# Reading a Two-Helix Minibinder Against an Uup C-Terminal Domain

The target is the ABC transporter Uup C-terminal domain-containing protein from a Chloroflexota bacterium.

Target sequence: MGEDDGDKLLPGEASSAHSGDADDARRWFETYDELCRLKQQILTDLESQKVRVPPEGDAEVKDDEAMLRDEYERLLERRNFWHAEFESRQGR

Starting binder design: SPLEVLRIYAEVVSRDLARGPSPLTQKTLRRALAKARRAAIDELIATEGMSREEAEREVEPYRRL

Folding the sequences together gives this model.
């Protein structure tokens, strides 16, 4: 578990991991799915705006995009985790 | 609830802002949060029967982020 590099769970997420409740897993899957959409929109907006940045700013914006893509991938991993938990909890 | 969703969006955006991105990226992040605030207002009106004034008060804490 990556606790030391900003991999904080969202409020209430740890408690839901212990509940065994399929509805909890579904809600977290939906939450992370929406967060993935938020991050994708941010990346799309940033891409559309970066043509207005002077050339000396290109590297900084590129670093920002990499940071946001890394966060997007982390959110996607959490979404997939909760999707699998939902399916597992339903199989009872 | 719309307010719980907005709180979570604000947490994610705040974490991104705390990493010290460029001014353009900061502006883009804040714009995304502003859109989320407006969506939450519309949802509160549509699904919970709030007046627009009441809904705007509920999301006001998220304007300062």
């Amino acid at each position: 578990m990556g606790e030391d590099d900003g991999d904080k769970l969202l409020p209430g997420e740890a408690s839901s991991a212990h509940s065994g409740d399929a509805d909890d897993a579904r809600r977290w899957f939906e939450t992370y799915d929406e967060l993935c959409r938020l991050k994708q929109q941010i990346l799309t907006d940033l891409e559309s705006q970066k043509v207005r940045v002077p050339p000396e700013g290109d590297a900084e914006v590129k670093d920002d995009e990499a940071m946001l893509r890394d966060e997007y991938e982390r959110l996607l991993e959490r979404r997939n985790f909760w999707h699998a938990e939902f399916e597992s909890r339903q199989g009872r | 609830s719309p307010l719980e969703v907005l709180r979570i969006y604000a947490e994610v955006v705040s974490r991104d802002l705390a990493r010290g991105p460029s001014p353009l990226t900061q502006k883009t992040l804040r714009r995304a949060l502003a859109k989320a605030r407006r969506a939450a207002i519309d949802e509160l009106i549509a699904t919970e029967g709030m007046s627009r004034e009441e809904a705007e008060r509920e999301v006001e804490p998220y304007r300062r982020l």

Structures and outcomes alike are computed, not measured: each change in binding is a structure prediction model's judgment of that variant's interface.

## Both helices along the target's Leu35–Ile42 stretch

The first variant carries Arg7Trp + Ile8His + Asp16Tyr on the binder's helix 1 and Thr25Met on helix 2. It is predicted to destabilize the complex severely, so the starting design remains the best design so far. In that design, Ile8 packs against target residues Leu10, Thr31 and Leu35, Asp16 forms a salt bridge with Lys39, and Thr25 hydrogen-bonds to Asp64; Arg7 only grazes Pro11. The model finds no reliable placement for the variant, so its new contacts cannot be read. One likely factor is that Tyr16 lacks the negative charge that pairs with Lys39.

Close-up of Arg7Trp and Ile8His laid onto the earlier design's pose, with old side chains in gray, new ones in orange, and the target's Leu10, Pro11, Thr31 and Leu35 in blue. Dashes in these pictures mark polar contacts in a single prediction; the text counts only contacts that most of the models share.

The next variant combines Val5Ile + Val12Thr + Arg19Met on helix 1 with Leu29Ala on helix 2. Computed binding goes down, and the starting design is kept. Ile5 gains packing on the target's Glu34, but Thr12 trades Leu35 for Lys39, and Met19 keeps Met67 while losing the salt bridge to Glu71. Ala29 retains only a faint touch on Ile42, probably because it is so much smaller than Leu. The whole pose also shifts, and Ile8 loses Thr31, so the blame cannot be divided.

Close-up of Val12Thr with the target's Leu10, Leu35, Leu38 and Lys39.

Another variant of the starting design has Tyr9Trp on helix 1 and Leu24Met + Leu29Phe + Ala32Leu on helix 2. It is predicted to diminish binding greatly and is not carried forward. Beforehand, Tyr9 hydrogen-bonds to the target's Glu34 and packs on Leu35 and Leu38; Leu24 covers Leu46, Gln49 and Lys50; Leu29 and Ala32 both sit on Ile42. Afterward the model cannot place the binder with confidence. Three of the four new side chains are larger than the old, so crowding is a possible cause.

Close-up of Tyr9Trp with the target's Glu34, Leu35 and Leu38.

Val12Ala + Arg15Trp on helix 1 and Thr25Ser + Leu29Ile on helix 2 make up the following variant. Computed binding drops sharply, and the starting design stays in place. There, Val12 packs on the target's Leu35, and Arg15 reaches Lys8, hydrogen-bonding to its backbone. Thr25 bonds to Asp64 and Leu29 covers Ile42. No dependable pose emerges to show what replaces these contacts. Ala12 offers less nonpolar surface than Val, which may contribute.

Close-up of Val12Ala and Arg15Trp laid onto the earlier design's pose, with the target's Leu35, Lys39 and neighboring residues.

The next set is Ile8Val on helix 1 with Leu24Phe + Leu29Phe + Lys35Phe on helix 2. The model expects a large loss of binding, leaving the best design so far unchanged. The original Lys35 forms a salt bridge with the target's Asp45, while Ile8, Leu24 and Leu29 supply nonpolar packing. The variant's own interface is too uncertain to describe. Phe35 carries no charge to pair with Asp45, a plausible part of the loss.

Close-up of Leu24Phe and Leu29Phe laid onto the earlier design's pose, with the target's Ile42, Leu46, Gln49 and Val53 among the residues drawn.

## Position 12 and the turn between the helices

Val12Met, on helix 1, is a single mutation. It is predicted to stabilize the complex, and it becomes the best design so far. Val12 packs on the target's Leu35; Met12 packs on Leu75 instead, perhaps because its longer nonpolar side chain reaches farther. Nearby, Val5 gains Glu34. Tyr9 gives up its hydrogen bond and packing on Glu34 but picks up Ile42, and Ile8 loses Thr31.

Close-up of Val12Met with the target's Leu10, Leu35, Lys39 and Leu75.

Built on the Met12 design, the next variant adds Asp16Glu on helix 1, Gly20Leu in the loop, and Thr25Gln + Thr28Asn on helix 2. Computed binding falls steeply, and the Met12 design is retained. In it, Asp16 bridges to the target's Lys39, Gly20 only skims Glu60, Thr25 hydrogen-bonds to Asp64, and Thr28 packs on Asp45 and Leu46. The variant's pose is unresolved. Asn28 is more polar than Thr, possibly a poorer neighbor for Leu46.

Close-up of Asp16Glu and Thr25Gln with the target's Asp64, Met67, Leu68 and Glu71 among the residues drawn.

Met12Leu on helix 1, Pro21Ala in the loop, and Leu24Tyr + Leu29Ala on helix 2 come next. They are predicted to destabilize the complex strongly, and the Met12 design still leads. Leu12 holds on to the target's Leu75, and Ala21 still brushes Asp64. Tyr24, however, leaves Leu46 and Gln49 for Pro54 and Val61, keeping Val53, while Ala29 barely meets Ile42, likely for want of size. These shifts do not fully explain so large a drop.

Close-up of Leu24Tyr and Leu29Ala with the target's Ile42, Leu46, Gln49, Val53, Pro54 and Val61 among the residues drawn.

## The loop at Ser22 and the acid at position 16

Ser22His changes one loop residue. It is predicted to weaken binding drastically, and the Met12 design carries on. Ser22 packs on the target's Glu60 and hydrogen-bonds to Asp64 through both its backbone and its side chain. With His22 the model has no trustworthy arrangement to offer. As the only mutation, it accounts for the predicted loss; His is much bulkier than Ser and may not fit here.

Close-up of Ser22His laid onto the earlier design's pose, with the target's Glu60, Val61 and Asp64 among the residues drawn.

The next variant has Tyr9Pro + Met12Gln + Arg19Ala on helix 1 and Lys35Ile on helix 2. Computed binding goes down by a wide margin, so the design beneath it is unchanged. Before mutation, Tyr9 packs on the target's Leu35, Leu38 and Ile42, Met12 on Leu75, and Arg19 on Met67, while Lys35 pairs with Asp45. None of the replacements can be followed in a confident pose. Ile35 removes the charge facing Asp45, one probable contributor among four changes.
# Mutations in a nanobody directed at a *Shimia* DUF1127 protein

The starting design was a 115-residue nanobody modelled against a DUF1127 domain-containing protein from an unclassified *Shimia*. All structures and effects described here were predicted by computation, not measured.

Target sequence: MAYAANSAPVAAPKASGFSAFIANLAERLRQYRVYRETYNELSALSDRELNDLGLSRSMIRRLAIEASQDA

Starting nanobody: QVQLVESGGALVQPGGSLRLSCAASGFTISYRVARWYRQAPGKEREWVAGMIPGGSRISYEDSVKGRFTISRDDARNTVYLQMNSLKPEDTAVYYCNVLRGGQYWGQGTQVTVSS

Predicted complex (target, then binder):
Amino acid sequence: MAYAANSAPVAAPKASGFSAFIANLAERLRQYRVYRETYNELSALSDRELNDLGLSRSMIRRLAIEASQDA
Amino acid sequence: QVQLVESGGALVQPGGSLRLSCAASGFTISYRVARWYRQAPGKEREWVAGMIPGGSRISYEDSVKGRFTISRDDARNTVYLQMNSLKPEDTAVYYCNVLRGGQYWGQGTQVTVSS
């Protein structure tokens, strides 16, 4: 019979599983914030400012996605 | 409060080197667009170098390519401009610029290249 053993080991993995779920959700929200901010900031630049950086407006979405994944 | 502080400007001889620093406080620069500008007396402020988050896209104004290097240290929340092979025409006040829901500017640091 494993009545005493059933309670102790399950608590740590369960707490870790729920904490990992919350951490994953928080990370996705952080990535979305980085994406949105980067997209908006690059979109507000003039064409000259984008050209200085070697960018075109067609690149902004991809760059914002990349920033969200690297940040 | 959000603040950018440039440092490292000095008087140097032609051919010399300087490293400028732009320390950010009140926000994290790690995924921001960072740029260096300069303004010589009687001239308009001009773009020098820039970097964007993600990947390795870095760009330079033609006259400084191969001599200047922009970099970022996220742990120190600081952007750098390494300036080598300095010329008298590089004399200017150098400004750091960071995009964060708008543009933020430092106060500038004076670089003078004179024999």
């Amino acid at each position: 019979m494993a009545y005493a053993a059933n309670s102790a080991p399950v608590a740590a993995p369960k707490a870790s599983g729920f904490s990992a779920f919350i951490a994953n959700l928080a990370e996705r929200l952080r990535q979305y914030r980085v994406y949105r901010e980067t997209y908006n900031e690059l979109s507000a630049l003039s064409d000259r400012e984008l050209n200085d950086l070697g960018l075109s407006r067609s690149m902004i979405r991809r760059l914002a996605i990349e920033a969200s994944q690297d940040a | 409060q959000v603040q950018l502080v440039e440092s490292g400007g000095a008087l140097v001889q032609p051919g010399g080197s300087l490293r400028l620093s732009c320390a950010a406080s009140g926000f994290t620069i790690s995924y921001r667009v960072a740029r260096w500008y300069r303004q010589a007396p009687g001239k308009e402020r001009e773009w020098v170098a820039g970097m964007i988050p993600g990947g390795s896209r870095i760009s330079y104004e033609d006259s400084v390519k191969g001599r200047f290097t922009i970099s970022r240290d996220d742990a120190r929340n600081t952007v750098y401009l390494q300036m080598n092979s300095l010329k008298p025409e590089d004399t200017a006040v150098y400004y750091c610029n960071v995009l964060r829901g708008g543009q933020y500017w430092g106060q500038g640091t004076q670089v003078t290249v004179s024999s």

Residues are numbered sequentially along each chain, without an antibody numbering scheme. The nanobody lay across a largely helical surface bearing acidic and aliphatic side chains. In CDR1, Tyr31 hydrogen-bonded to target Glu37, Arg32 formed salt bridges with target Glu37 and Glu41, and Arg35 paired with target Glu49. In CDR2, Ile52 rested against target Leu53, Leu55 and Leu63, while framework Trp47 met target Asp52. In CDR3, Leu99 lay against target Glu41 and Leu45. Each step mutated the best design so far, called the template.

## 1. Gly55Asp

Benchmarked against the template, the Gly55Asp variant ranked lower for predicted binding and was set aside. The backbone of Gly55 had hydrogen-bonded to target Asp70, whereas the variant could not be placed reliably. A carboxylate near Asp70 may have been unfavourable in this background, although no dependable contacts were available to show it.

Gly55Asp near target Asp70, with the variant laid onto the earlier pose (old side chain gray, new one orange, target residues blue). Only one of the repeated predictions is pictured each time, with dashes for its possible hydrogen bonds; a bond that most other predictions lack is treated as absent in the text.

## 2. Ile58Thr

********

Here the job is to set down exactly the lines of the material above that fall between the one with "The target is" and the one with "16, 4: 578990991991799915705006995009985790", inclusive, and nothing beyond them.

The target is the ABC transporter Uup C-terminal domain-containing protein from a Chloroflexota bacterium.

Target sequence: MGEDDGDKLLPGEASSAHSGDADDARRWFETYDELCRLKQQILTDLESQKVRVPPEGDAEVKDDEAMLRDEYERLLERRNFWHAEFESRQGR

Starting binder design: SPLEVLRIYAEVVSRDLARGPSPLTQKTLRRALAKARRAAIDELIATEGMSREEAEREVEPYRRL

Folding the sequences together gives this model.
């Protein structure tokens, strides 16, 4: 578990991991799915705006995009985790 | 609830802002949060029967982020 590099769970997420409740897993899957959409929109907006940045700013914006893509991938991993938990909890 | 969703969006955006991105990226992040605030207002009106004034008060804490 990556606790030391900003991999904080969202409020209430740890408690839901212990509940065994399929509805909890579904809600977290939906939450992370929406967060993935938020991050994708941010990346799309940033891409559309970066043509207005002077050339000396290109590297900084590129670093920002990499940071946001890394966060997007982390959110996607959490979404997939909760999707699998939902399916597992339903199989009872 | 719309307010719980907005709180979570604000947490994610705040974490991104705390990493010290460029001014353009900061502006883009804040714009995304502003859109989320407006969506939450519309949802509160549509699904919970709030007046627009009441809904705007509920999301006001998220304007300062």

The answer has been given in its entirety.